EXERCISE |
Locate every line in the records below that contains the word "residues", and copy each one.
---------- RECORD EXTRACTS
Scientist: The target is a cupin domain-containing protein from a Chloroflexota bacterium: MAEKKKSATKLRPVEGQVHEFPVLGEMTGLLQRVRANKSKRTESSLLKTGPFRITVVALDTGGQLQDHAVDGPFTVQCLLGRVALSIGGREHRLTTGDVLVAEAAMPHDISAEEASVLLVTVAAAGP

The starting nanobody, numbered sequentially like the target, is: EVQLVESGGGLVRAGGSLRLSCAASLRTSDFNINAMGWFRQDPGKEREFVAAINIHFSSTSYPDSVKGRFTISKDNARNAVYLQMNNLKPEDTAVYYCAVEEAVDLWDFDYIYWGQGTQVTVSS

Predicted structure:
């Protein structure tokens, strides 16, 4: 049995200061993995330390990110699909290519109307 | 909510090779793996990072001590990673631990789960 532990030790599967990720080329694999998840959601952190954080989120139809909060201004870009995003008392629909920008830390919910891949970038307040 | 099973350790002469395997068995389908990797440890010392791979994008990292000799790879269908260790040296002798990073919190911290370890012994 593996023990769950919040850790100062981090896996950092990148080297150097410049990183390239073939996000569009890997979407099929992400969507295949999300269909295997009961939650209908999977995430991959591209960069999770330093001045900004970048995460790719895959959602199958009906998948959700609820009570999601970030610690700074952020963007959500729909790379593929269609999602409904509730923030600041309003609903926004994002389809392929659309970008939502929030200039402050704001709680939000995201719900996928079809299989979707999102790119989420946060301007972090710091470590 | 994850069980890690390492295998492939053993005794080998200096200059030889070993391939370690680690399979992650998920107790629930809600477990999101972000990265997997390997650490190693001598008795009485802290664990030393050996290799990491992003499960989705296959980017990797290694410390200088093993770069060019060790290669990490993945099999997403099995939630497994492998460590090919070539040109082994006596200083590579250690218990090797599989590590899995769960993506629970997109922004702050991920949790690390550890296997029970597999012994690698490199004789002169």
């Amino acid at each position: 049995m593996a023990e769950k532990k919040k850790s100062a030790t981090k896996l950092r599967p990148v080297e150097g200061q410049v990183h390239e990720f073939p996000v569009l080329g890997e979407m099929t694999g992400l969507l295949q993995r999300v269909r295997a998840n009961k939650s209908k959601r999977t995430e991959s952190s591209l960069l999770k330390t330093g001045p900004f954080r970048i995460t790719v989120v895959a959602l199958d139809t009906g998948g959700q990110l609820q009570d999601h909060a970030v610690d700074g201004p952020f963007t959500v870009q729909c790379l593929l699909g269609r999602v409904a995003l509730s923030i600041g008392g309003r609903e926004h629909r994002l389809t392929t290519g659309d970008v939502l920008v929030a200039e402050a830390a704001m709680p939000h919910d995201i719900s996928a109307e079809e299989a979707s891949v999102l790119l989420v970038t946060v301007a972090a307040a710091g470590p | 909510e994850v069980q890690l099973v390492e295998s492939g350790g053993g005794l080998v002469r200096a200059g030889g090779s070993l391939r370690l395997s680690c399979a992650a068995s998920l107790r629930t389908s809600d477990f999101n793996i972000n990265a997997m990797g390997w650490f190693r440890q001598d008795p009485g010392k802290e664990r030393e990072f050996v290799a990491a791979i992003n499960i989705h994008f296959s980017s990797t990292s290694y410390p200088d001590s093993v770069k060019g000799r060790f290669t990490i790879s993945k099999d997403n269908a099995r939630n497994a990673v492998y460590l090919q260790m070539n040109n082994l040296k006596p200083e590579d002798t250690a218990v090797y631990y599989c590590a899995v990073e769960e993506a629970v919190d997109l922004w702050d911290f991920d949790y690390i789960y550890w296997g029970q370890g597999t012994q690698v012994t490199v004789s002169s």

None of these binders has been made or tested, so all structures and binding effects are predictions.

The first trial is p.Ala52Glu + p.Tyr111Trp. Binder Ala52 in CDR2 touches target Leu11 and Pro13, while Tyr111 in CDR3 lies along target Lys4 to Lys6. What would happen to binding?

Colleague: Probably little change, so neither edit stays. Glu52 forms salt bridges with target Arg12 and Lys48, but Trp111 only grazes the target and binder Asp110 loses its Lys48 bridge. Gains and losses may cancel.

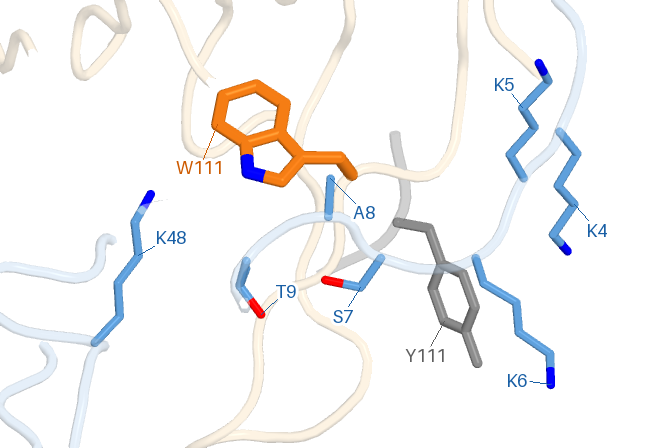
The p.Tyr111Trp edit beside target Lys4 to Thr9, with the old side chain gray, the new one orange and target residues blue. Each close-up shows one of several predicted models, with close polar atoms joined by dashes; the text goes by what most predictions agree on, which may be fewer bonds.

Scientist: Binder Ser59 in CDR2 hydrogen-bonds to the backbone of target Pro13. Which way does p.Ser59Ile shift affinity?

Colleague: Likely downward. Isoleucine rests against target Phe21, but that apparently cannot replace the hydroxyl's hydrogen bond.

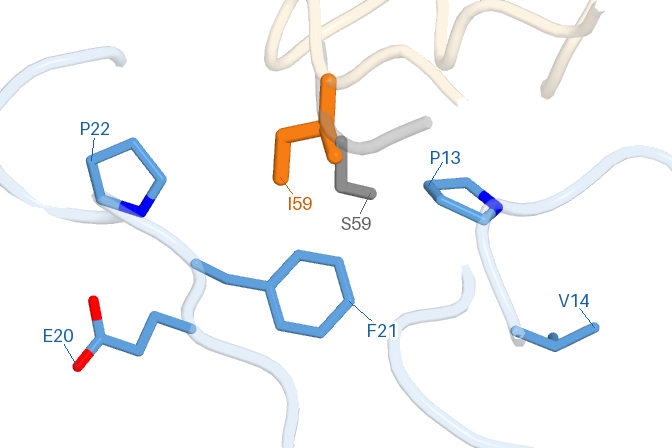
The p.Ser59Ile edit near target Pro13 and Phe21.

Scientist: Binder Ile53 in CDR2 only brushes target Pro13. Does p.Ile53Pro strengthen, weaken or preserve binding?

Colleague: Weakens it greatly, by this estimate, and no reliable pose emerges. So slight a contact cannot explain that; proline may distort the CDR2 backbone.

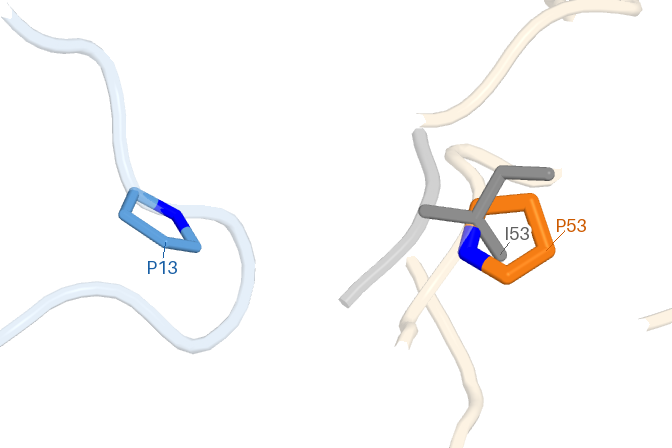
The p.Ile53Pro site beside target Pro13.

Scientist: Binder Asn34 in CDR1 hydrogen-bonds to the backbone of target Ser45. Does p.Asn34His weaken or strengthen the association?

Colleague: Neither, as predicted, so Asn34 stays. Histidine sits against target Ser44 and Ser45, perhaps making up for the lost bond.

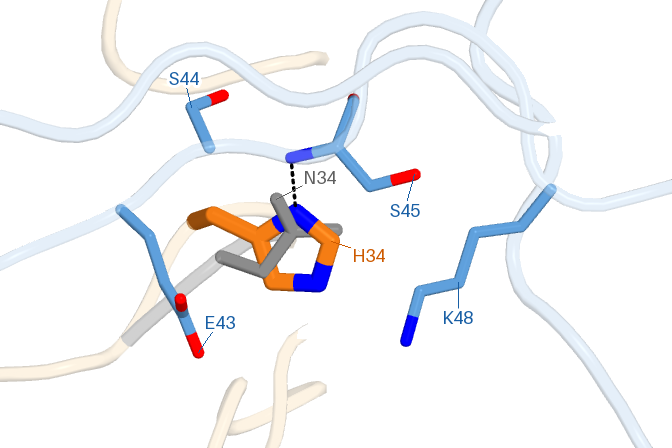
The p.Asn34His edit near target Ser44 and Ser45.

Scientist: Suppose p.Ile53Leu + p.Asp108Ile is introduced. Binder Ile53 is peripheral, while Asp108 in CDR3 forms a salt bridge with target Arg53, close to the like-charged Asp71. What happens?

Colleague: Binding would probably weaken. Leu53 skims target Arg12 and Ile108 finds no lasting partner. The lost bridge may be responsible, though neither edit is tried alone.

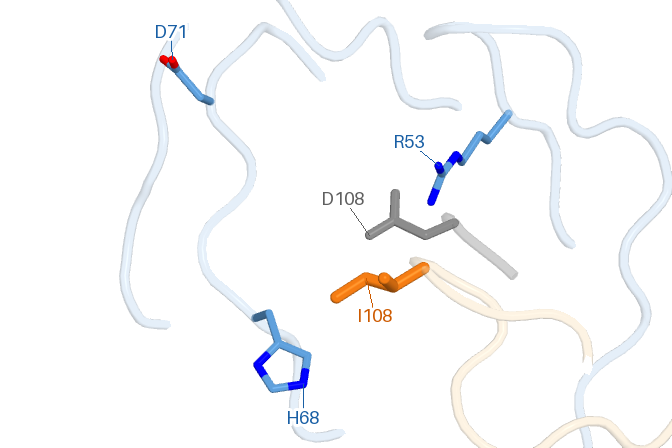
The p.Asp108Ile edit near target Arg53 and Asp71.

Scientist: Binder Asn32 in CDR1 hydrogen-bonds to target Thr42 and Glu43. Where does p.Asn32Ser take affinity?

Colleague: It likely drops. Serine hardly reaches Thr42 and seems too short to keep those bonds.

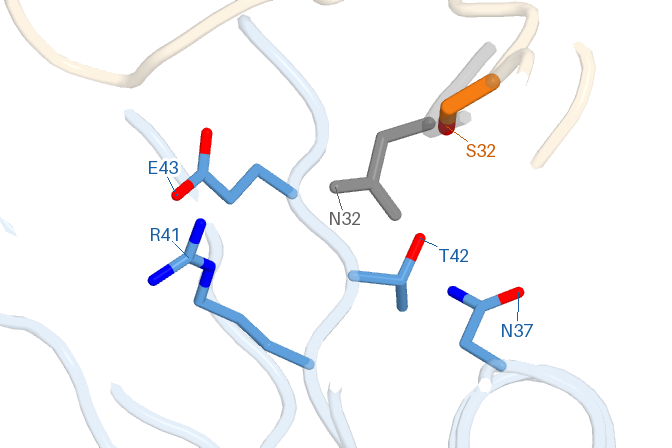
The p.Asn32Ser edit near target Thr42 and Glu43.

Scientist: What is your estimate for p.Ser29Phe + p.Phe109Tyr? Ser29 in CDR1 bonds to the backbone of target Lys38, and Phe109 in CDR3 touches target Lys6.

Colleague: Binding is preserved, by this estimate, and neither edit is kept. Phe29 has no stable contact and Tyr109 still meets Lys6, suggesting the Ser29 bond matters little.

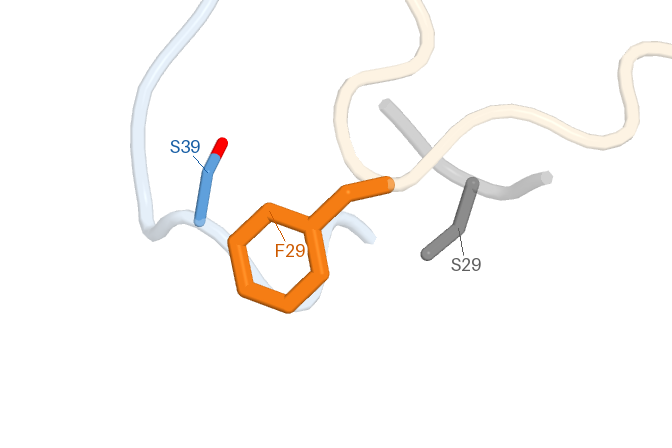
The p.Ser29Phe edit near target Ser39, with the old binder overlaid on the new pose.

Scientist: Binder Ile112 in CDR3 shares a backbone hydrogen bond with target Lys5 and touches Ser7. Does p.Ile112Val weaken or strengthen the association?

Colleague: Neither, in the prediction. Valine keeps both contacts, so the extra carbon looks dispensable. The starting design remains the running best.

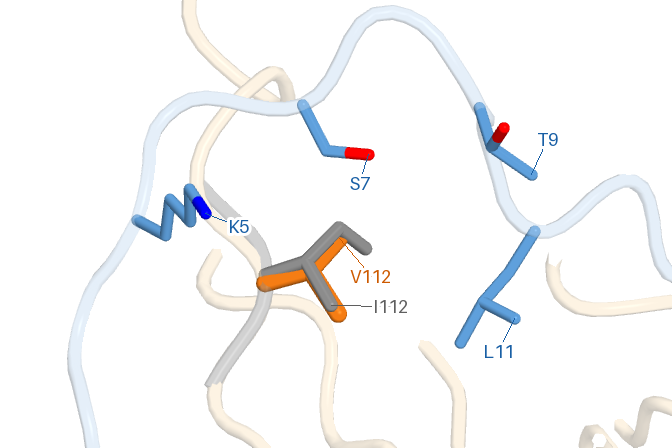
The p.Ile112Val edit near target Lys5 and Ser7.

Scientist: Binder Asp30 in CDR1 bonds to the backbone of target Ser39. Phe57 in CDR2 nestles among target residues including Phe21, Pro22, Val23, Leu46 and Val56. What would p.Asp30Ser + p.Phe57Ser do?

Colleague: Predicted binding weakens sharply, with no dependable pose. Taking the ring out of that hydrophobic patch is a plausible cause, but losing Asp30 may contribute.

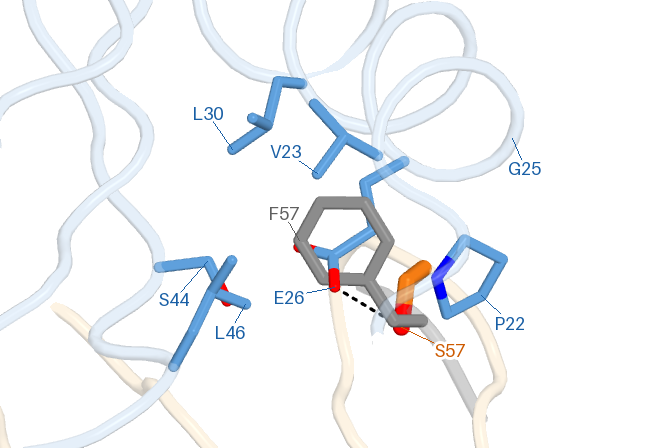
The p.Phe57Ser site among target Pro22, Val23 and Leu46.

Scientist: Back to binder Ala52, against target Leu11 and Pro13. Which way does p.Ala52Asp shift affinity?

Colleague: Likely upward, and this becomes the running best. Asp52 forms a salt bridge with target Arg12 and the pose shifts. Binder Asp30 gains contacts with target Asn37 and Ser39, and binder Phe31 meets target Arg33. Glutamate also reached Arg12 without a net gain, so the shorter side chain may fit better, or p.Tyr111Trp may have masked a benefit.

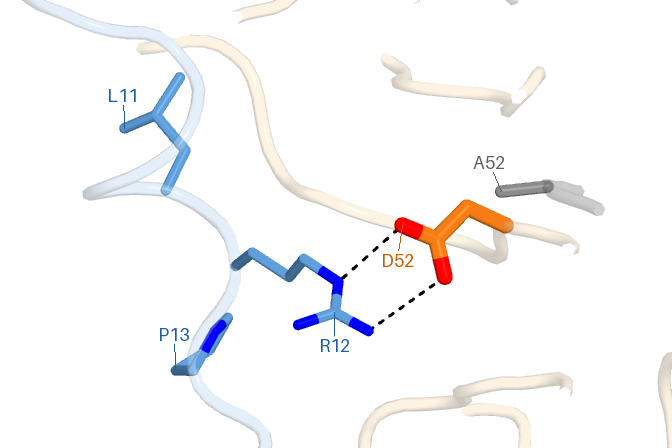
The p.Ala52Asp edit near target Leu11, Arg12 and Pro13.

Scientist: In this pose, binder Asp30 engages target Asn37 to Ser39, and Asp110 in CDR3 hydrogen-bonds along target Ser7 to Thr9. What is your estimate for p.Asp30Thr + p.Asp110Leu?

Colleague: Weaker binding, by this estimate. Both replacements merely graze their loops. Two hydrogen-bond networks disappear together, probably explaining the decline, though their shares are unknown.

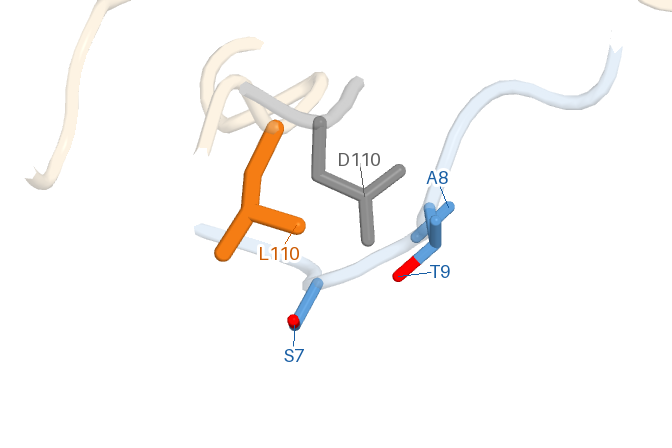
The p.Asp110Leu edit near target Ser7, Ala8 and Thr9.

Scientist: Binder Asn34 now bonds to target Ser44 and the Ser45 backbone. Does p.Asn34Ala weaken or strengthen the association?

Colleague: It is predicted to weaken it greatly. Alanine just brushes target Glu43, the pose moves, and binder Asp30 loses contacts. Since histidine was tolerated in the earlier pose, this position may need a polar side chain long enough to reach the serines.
--------------------
WRITTEN SOLUTION |
The p.Tyr111Trp edit beside target Lys4 to Thr9, with the old side chain gray, the new one orange and target residues blue. Each close-up shows one of several predicted models, with close polar atoms joined by dashes; the text goes by what most predictions agree on, which may be fewer bonds.
Scientist: Binder Asp30 in CDR1 bonds to the backbone of target Ser39. Phe57 in CDR2 nestles among target residues including Phe21, Pro22, Val23, Leu46 and Val56. What would p.Asp30Ser + p.Phe57Ser do?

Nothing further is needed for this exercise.